For someone who has assets in excess of the exemptions available, a conceivable solution may be to transfer the asset to a third party and avoid having to disclose it as an asset in their bankruptcy schedules. While doing so may otherwise be valid on its face under state law, the trustee, along with any creditor, has powers to "avoid" or cancel a transfer under both state and federal laws. The legal reasoning is that the transfer was fraudulent to the extent that the transfer was made to protect an asset from creditors. Fraud can be actual, where the debtor deliberately transfers the asset to a third party to protect it, or constructive, where a transfer is made to a third party for little or no consideration; constructive fraud is presumed fraud. Constructive fraud also requires a showing that the debtor either made the transfer when he or she was insolvent or that the transfer in and of itself made the debtor insolvent. The practical effect of an avoidance action is that title reverts back to the debtor and the asset is seized by the trustee for the benefit of creditors.

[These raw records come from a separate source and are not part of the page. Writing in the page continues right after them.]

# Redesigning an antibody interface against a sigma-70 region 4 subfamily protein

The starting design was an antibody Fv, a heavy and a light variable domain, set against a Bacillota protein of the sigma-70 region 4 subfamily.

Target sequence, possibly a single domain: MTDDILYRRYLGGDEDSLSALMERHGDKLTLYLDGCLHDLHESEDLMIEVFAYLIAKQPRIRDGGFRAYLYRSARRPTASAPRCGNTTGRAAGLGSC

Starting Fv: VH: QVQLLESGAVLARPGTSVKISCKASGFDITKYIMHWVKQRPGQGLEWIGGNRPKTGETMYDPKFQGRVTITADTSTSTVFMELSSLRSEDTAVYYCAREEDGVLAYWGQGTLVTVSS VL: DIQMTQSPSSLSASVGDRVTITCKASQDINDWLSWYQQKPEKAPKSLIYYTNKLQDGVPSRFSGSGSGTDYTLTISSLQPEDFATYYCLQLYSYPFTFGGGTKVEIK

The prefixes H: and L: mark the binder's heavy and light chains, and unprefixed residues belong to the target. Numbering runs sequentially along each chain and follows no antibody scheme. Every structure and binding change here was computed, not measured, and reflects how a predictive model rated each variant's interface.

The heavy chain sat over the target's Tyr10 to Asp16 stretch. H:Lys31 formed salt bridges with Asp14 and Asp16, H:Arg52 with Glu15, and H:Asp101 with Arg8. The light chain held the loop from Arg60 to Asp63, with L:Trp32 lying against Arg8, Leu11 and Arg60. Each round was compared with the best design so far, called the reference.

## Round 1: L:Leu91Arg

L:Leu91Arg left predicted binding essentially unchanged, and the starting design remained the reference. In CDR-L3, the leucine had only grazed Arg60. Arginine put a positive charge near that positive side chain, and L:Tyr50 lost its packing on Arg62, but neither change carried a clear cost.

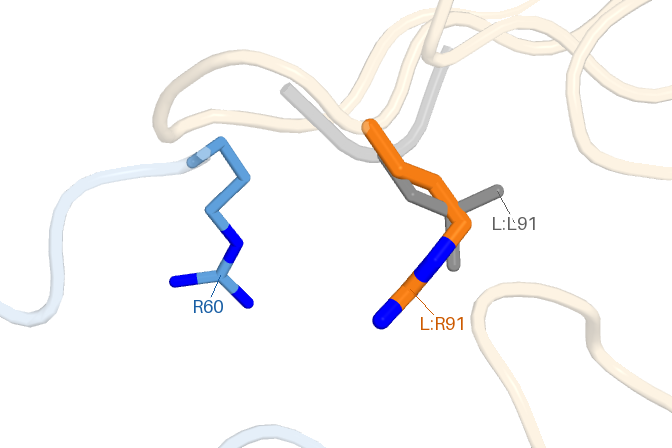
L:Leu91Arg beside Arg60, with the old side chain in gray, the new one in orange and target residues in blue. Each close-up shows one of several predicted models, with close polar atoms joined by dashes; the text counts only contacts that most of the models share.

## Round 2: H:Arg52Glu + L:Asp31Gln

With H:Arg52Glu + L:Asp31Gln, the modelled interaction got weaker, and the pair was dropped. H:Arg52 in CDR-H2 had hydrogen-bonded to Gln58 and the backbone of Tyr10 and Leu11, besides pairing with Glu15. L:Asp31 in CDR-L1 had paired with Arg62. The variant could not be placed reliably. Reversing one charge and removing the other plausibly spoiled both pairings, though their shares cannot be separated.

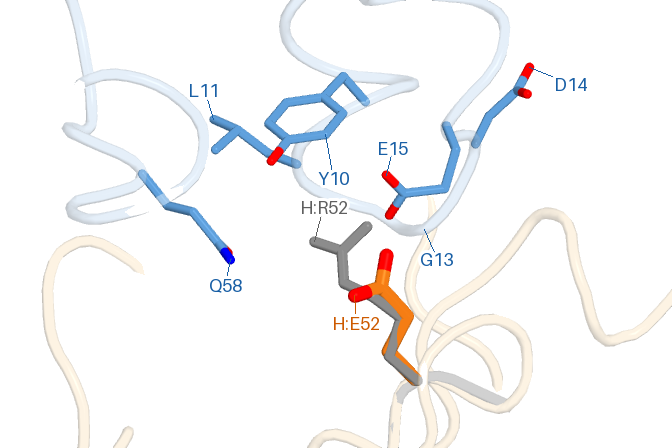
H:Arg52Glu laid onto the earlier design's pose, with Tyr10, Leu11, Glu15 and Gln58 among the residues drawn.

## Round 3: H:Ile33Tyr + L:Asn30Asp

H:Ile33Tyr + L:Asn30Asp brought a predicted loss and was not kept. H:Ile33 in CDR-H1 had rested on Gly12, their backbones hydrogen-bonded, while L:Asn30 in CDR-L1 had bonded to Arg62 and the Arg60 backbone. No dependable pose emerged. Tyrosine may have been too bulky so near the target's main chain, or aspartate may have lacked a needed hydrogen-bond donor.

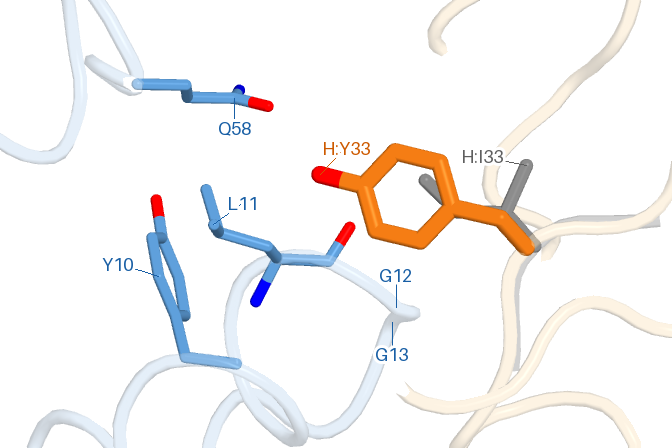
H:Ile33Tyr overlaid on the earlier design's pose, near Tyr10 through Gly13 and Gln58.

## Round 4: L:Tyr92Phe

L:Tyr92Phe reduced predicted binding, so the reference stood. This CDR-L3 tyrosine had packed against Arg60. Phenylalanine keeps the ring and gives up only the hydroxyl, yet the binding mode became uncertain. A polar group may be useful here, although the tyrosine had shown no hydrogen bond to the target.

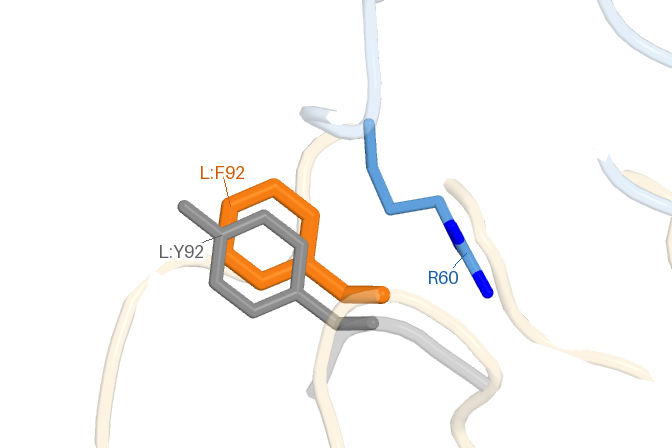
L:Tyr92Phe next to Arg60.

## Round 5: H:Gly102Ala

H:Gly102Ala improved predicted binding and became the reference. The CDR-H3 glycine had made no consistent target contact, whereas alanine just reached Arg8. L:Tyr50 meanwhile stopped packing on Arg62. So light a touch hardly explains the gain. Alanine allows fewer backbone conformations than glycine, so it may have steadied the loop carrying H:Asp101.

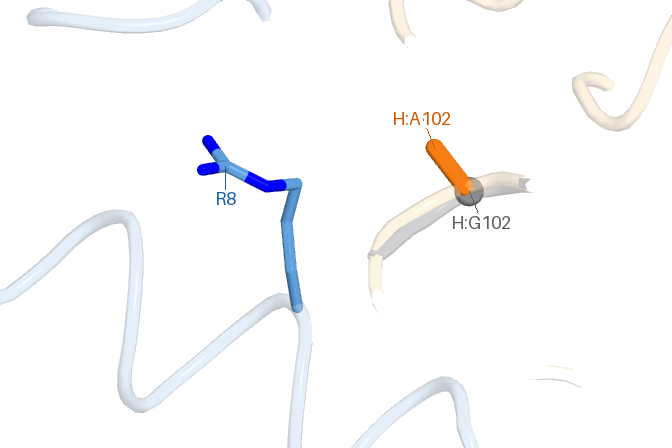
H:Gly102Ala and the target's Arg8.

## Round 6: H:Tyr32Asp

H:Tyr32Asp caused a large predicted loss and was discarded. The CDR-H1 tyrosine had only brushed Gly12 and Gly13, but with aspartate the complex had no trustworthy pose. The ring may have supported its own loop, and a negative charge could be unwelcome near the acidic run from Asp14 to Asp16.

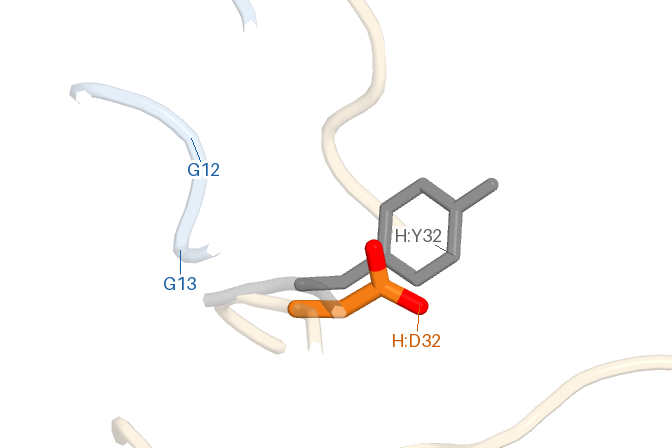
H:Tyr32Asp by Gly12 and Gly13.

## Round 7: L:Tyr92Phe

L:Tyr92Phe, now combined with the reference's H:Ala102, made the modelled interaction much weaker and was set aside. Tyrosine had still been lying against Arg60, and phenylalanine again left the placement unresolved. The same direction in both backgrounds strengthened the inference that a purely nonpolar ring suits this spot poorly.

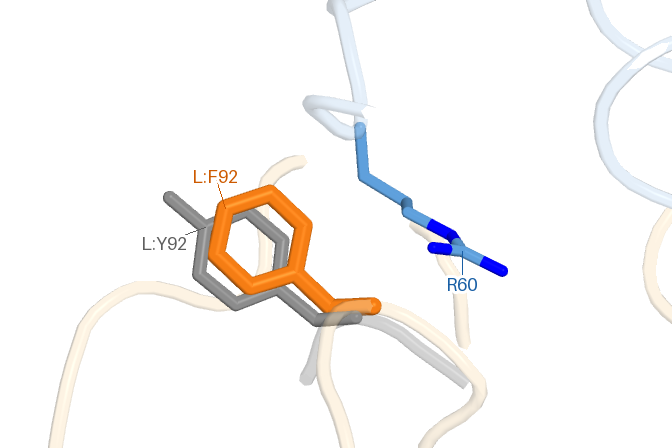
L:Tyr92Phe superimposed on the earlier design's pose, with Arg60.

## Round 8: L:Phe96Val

Fraudulent transfers under federal law in bankruptcy are governed by 11 U.S.C. 548. The statute allows avoiding transfers that occurred up to two years prior to the date of filing of the bankruptcy. The statute further provides that fraud may be actual or constructive. 11 U.S.C. 544 further allows the use of any state avoidance law. Under California state law, fraudulent transfers are governed by Civil Code section 3439 et seq., and transfers made up to seven years prior to the filing may be avoided (up to four years for constructive fraud). Certainly, the party bringing the avoidance action has the burden of proving fraud, though in many cases establishing constructive fraud could be as simple as establishing that a transfer was a mere gift, i.e., nothing was paid by the grantee of the asset to the grantor-debtor.

But how would the debtor's creditors or the trustee find out about the transfer? For one, the Statement of Financial Affairs, a questionnaire that all debtors must complete and file, requires disclosure of all transfers, including cash transfers, that occurred within one year preceding the date of filing. Of course, the debtor could simply omit reference to any transfer, though doing so is illegal and can lead to federal criminal charges. On the other hand, the debtor could wait one year after a transfer is made to file bankruptcy to avoid having to disclose it, though most trustees can and will ask if any transfers have been made within up to ten years prior to filing at the 341 meeting of creditors. Debtors testify at these meetings under oath, and could face perjury and/or bankruptcy fraud charges, much less have their case dismissed with prejudice, for lying under oath and failing to disclose a transfer. Finally, creditors or the trustee can independently discover a transfer, either through a perusal of public records (e.g., to discover a transfer of real property), discover a transfer of money by looking at the debtor's financial statements, or simply have independent knowledge of any other transfer through the normal course of business.

Thus, it is urged that debtors provide a full and honest disclosure in their bankruptcy cases. If an individual contemplating filing for bankruptcy is concerned about losing some of his or her assets to the bankruptcy estate, he or she should speak with an experienced bankruptcy attorney and provide full disclosure of his or her situation. An experienced attorney can assess different options in filing and comment on their likely outcomes. Filing a bankruptcy without doing so may result in irreversible consequences. Finally, it is highly recommended that individuals contemplating filing for bankruptcy do not shift assets around prior thereto, as doing so may rouse suspicion of the trustee.